EU Market Watchdog has increased Crypto Financial Derivatives Requirements
CFDs are an arrangement in a future contract whereby variation in the settlement is made in cash payments, rather than by the delivery of physical goods or securities. It is viewed as a more straightforward technique for compensation, as all profits and losses are paid in cash. It further gives investors similar danger and benefits of security, without really owning one.
The EU regulator will change the leverage limit of digital currencies CFDs to 2:1 at the opening. It implies that investors must have enough funds to cover at least half of a contract value upon opening.

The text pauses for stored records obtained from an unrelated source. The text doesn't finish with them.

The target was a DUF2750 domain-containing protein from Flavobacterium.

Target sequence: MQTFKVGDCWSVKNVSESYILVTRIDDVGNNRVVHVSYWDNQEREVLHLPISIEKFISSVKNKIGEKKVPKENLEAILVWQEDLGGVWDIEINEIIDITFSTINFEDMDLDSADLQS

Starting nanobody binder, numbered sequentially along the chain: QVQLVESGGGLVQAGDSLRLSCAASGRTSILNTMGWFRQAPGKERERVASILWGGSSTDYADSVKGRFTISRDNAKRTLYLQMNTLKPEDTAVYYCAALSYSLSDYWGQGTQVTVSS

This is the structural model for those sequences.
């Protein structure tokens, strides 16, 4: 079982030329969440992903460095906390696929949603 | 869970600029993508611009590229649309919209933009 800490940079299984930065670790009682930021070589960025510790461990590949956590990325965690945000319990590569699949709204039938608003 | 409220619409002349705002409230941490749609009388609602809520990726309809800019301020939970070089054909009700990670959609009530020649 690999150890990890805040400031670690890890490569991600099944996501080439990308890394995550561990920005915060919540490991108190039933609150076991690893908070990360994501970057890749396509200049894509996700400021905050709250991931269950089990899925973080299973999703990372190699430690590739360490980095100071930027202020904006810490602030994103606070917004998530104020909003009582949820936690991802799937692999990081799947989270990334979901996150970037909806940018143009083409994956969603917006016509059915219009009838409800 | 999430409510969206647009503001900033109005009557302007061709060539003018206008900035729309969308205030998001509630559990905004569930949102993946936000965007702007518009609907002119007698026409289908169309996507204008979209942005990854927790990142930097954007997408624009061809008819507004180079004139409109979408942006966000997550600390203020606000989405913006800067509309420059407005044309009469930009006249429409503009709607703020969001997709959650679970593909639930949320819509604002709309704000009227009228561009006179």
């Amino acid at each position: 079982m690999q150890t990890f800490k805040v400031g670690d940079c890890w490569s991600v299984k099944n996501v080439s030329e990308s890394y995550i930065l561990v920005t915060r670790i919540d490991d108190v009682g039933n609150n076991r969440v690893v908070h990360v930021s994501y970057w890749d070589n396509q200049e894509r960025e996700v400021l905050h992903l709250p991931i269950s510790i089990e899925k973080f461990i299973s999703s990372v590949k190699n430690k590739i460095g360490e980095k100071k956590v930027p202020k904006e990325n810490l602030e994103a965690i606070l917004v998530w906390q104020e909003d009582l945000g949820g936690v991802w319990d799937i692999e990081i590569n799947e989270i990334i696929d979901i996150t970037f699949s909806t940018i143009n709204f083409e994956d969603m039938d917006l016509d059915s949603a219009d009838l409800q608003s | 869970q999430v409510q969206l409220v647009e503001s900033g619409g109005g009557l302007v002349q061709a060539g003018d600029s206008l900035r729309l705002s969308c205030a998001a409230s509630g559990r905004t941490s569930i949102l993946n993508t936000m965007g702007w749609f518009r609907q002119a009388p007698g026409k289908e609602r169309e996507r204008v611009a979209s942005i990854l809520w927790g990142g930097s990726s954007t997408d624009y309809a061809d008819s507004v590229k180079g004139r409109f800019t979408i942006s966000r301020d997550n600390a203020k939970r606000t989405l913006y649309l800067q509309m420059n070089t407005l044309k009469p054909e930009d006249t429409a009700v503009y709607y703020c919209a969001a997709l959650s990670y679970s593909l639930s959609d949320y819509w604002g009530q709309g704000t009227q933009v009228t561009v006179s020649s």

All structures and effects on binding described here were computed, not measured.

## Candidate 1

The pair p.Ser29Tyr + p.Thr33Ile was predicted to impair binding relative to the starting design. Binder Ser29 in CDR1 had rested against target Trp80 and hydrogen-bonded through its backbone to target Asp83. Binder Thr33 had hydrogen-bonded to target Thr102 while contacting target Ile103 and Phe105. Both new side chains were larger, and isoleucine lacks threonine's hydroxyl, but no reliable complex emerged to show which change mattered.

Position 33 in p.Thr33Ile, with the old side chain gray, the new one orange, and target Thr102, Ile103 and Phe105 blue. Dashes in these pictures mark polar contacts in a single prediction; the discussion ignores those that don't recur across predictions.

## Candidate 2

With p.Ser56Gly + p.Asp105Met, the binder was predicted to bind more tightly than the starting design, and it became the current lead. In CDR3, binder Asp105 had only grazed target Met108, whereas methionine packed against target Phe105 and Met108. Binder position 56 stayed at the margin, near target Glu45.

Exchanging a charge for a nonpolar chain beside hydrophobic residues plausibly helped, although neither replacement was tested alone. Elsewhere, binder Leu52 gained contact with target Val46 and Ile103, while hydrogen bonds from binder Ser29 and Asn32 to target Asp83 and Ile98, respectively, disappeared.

At first, the leverage limit settled at a rate of 5:1, which enables investors to enter the arrangement with only 20% of the CFD’s value on hand.
In January 2018, ESMA issued a Call For Evidence in regards to potential intervention with cryptocurrency CFDs, asserting that a very high price difference of digital currencies as underlying assets gave rise to concerns for investor protection.
In the latest statement, ESMA highlighted that digital currencies still pose a danger to investment operations and require more careful monitoring.
“For CFDs on cryptocurrencies, many of these concerns remain present. Due to the specific characteristics of cryptocurrencies as an asset class the market for financial instruments providing exposure to cryptocurrencies, such as CFDs, will be closely monitored, and ESMA will assess whether stricter measures are required.”
The position of ESMA is shared by other regulatory agencies in EU member states. In February, the French financial markets regulator Autorité des marchés financiers (AMF) said in a statement that digital currency derivatives must be regulated under new EU financial reforms. While trading platforms offering digital currencies CFDs must be regulated and cleared under the European Market Infrastructure Regulation (EMIR).
In the same month, the Austrian Finance Minister proposed forcing regulation on digital currency derivatives to avoid money laundering using cryptocurrency.
EU regulator has continuously cautioned consumers about the “high risk” correlated with investing in digital currencies, stressing the absence of protection and understanding, money loss, and issues with unregulated financial activities.